About this exercise:
Retype, word for word, each line between the lines holding "Arg103 in CDR3" and "## p.Ser52Ala + p.Ile57Leu", inclusive, and leave the rest of the data alone.

Records for this exercise:
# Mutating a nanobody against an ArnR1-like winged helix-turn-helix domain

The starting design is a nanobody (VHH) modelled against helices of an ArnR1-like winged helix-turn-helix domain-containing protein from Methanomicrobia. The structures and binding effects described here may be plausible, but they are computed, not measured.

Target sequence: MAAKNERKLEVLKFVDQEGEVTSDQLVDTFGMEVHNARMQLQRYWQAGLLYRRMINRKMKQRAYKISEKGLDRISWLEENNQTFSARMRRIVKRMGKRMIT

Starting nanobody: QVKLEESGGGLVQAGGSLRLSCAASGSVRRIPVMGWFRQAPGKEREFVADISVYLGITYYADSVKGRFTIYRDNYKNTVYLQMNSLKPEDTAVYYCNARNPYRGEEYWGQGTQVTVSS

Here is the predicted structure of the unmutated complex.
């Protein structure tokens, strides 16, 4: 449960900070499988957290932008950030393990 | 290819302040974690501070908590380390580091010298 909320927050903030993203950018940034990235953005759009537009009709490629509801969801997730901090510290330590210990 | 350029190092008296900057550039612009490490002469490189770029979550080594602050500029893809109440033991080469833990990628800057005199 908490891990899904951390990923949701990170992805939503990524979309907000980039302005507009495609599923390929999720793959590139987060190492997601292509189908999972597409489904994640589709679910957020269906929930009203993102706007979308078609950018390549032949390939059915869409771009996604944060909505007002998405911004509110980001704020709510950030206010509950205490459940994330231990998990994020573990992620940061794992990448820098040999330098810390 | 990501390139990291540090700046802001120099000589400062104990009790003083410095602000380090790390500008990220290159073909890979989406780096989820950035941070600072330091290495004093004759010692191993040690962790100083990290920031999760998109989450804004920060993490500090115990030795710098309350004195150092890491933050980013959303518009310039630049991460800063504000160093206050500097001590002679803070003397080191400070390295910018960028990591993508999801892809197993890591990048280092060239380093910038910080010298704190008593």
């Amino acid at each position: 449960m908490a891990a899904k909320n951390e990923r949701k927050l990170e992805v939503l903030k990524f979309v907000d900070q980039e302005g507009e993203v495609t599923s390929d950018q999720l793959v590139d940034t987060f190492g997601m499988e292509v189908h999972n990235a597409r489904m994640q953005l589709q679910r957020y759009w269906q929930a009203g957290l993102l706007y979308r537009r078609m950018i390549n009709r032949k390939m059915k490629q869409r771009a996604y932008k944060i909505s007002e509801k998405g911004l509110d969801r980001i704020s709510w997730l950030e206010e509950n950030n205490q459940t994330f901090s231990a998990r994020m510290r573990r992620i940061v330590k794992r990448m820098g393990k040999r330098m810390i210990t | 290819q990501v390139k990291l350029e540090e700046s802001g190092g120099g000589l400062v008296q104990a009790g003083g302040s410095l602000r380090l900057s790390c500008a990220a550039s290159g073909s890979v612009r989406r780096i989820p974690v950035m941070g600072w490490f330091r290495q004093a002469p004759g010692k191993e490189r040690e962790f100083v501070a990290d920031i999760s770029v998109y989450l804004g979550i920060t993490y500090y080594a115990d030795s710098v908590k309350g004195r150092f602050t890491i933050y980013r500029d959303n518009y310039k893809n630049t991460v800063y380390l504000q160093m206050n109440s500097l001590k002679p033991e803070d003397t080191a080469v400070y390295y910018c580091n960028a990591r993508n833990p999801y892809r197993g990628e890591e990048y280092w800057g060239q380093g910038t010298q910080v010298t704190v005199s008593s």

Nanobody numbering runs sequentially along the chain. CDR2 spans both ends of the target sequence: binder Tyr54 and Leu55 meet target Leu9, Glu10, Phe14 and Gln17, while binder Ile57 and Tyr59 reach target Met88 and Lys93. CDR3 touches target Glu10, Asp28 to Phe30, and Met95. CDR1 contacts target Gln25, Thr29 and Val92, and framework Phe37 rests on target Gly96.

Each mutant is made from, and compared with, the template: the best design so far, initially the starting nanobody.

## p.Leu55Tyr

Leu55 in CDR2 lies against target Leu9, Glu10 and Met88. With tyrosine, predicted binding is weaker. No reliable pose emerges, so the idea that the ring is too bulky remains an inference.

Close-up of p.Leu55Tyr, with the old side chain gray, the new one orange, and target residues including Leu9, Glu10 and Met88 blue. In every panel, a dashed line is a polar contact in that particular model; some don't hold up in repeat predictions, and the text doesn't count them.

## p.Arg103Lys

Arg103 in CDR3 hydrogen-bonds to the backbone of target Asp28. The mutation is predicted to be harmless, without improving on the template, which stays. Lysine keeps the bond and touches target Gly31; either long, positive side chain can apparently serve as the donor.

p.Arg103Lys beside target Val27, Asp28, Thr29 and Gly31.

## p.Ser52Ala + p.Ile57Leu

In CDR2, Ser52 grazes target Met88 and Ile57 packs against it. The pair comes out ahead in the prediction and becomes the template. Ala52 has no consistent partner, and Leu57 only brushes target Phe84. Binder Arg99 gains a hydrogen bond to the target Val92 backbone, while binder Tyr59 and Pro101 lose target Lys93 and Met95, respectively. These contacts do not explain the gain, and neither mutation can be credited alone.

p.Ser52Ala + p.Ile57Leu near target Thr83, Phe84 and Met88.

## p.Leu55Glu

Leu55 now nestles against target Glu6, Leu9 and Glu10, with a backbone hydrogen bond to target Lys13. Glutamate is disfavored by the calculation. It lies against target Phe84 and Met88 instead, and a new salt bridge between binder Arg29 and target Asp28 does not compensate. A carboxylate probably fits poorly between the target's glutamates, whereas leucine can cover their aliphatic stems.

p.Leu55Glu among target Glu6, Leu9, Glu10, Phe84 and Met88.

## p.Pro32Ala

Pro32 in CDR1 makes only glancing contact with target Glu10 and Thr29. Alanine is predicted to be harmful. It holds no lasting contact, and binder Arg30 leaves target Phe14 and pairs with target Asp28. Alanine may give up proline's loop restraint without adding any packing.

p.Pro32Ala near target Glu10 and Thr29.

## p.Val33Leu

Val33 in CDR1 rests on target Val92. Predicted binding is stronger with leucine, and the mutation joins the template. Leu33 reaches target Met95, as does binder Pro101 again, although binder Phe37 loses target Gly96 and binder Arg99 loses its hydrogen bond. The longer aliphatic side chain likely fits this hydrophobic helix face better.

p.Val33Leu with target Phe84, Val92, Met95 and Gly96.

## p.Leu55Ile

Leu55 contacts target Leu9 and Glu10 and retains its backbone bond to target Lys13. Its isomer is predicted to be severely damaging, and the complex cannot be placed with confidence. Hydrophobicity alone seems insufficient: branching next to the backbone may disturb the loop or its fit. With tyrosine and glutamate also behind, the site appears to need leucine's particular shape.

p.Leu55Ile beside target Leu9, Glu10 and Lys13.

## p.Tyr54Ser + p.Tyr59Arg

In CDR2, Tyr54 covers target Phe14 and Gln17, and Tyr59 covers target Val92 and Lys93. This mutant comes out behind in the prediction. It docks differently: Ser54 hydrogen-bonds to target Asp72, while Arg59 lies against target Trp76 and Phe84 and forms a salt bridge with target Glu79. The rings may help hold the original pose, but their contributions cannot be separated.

Output of the exercise:
Arg103 in CDR3 hydrogen-bonds to the backbone of target Asp28. The mutation is predicted to be harmless, without improving on the template, which stays. Lysine keeps the bond and touches target Gly31; either long, positive side chain can apparently serve as the donor.

p.Arg103Lys beside target Val27, Asp28, Thr29 and Gly31.

## p.Ser52Ala + p.Ile57Leu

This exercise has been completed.